Exercise
Would you transcribe the entries below, beginning at the line with "H:F111W and H:L109Q" and ending after the line with "Student: What do H:P101S", exactly, with no picture and nothing more?
Start of Records supplied
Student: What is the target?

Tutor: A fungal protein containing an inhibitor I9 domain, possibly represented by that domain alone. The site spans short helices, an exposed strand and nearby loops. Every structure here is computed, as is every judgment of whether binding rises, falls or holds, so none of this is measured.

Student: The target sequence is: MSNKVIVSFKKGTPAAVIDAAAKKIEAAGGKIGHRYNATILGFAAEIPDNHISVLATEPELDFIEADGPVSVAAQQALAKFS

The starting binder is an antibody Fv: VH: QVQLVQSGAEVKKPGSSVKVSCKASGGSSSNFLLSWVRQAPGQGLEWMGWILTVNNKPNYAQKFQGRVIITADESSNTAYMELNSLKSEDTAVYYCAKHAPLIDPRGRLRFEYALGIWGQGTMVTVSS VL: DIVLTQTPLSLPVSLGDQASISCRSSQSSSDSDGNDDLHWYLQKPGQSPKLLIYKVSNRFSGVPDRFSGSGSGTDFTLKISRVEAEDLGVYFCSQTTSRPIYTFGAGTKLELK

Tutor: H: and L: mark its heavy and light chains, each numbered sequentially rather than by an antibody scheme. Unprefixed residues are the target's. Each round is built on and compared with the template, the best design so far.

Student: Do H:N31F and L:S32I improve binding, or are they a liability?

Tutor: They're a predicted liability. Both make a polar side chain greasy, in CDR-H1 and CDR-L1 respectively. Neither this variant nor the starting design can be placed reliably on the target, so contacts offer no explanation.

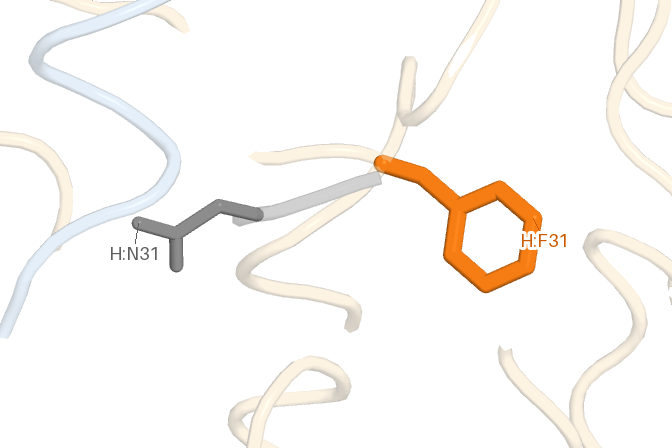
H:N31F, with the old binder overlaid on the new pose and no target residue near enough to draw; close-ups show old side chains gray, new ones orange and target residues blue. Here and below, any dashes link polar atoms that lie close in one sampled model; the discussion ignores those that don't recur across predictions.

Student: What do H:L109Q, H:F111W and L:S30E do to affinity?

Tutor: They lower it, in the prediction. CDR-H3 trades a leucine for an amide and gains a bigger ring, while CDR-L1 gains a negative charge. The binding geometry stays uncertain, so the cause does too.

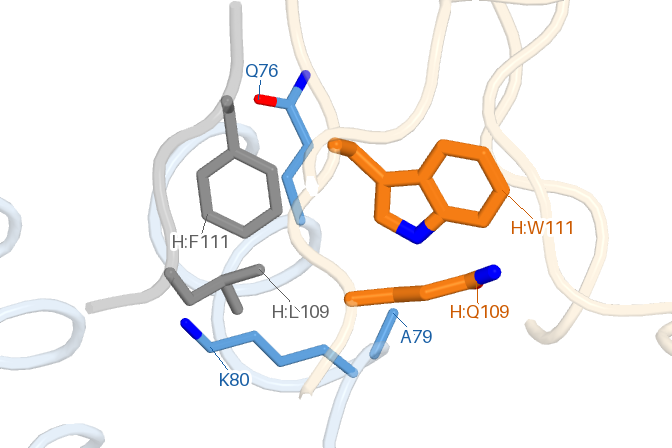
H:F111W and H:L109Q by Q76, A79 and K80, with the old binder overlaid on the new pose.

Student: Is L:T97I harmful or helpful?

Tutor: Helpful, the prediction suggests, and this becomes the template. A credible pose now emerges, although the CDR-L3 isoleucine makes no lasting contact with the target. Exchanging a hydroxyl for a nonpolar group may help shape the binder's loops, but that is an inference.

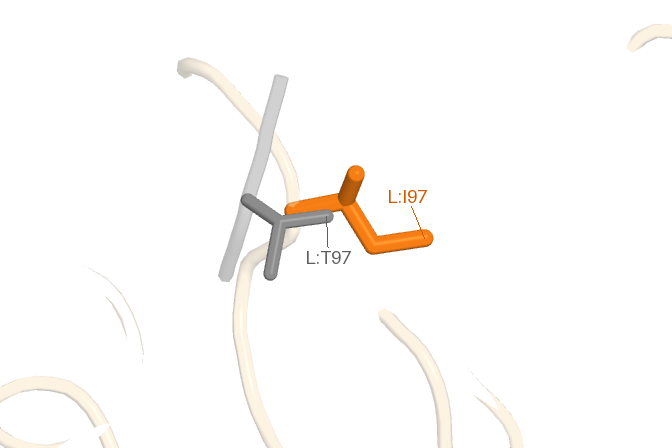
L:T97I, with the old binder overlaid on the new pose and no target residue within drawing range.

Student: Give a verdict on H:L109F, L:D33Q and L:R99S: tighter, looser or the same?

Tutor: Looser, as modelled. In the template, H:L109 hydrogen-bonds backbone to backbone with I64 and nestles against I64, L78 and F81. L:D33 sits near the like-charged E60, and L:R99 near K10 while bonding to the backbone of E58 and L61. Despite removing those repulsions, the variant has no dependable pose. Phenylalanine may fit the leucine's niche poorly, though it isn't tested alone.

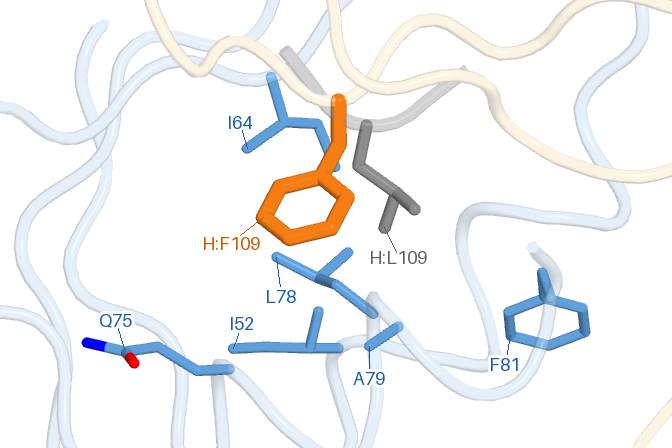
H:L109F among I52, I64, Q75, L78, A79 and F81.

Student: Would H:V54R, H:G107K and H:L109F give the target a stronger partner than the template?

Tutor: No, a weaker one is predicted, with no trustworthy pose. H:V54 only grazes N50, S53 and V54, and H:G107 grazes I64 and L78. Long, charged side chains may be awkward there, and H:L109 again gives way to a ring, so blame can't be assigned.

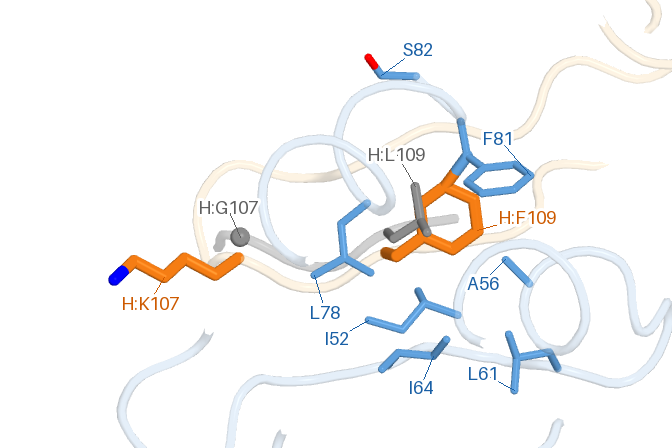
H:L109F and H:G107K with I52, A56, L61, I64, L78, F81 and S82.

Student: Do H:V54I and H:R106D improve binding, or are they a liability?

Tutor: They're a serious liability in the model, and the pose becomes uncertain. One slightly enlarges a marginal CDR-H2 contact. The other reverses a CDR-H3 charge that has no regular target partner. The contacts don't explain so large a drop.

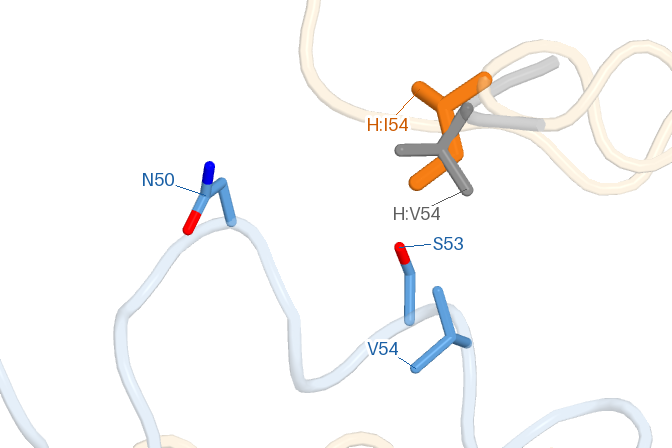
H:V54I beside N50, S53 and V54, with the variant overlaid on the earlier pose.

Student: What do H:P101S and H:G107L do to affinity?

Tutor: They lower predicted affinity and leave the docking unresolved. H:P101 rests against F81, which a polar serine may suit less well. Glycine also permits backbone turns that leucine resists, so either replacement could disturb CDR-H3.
End of Records supplied
Exercise solution
H:F111W and H:L109Q by Q76, A79 and K80, with the old binder overlaid on the new pose.

Student: Is L:T97I harmful or helpful?

Tutor: Helpful, the prediction suggests, and this becomes the template. A credible pose now emerges, although the CDR-L3 isoleucine makes no lasting contact with the target. Exchanging a hydroxyl for a nonpolar group may help shape the binder's loops, but that is an inference.

L:T97I, with the old binder overlaid on the new pose and no target residue within drawing range.

Student: Give a verdict on H:L109F, L:D33Q and L:R99S: tighter, looser or the same?

Tutor: Looser, as modelled. In the template, H:L109 hydrogen-bonds backbone to backbone with I64 and nestles against I64, L78 and F81. L:D33 sits near the like-charged E60, and L:R99 near K10 while bonding to the backbone of E58 and L61. Despite removing those repulsions, the variant has no dependable pose. Phenylalanine may fit the leucine's niche poorly, though it isn't tested alone.

H:L109F among I52, I64, Q75, L78, A79 and F81.

Student: Would H:V54R, H:G107K and H:L109F give the target a stronger partner than the template?

Tutor: No, a weaker one is predicted, with no trustworthy pose. H:V54 only grazes N50, S53 and V54, and H:G107 grazes I64 and L78. Long, charged side chains may be awkward there, and H:L109 again gives way to a ring, so blame can't be assigned.

H:L109F and H:G107K with I52, A56, L61, I64, L78, F81 and S82.

Student: Do H:V54I and H:R106D improve binding, or are they a liability?

Tutor: They're a serious liability in the model, and the pose becomes uncertain. One slightly enlarges a marginal CDR-H2 contact. The other reverses a CDR-H3 charge that has no regular target partner. The contacts don't explain so large a drop.

H:V54I beside N50, S53 and V54, with the variant overlaid on the earlier pose.

Student: What do H:P101S and H:G107L do to affinity?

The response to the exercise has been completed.